ACTION ITEM: Whenever "biologist" appears in a line, please copy that line from the data.

EXTRACTED MATERIAL:

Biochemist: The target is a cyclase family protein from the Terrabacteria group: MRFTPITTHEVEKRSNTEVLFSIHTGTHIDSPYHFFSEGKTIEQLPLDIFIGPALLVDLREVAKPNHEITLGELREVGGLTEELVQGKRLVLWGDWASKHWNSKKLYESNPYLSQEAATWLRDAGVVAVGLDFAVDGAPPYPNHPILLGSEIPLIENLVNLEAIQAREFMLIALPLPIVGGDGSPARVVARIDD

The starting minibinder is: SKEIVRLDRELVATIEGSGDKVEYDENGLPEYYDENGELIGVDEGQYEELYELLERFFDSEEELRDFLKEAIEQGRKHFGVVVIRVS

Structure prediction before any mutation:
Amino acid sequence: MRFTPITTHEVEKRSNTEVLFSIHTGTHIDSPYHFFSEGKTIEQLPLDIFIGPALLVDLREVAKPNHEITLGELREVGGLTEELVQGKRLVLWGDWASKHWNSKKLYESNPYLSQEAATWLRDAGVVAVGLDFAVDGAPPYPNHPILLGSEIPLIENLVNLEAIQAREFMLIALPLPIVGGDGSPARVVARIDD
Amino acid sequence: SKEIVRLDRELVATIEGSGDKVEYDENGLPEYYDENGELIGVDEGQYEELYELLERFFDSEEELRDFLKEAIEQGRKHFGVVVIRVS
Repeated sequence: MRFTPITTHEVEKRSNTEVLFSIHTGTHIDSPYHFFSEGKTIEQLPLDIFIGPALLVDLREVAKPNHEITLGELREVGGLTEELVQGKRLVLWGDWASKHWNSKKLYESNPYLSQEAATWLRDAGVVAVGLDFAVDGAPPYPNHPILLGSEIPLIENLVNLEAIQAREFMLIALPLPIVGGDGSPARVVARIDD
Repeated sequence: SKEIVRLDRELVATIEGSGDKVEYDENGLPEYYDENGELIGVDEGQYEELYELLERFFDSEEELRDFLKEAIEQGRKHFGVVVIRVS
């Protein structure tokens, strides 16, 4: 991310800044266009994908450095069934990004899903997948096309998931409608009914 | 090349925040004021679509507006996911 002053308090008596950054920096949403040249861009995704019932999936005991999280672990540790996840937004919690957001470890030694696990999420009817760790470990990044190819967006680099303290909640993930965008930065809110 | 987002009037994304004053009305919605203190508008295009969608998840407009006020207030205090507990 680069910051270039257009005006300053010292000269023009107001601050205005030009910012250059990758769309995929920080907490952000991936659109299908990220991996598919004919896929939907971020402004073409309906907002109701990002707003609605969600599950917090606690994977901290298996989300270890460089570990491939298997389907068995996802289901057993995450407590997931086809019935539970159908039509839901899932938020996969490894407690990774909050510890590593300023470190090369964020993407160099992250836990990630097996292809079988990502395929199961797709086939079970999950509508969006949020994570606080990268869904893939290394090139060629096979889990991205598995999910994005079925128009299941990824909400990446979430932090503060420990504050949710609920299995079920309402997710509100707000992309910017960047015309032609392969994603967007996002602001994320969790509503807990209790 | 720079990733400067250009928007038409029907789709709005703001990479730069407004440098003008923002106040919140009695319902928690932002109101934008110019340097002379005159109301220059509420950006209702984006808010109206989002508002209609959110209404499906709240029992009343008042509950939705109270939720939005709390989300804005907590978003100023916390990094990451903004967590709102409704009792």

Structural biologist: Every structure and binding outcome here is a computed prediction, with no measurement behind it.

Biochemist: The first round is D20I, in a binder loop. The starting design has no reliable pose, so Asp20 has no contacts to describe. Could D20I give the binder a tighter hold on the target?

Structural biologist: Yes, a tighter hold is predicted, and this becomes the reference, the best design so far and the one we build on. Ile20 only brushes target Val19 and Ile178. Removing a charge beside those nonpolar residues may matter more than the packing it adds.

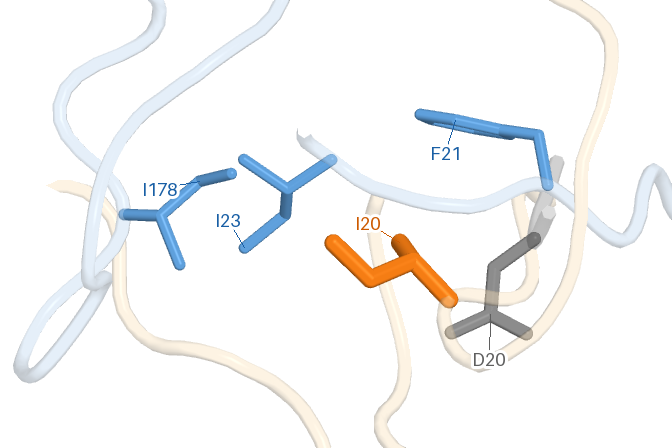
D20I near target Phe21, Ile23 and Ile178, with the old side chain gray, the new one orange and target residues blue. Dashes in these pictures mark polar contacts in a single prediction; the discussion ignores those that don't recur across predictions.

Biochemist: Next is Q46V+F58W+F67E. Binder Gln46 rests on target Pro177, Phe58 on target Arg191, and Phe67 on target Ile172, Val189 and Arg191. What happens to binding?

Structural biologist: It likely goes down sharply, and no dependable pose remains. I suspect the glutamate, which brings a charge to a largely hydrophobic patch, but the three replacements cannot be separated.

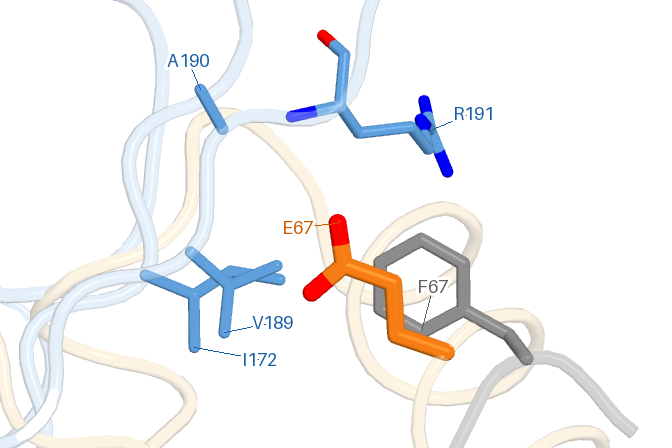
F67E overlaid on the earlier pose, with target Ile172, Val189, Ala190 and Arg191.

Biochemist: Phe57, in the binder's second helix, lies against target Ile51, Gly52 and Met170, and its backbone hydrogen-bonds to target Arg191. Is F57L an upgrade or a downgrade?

EXPECTED ANSWER:
Structural biologist: Every structure and binding outcome here is a computed prediction, with no measurement behind it.
Structural biologist: Yes, a tighter hold is predicted, and this becomes the reference, the best design so far and the one we build on. Ile20 only brushes target Val19 and Ile178. Removing a charge beside those nonpolar residues may matter more than the packing it adds.
Structural biologist: It likely goes down sharply, and no dependable pose remains. I suspect the glutamate, which brings a charge to a largely hydrophobic patch, but the three replacements cannot be separated.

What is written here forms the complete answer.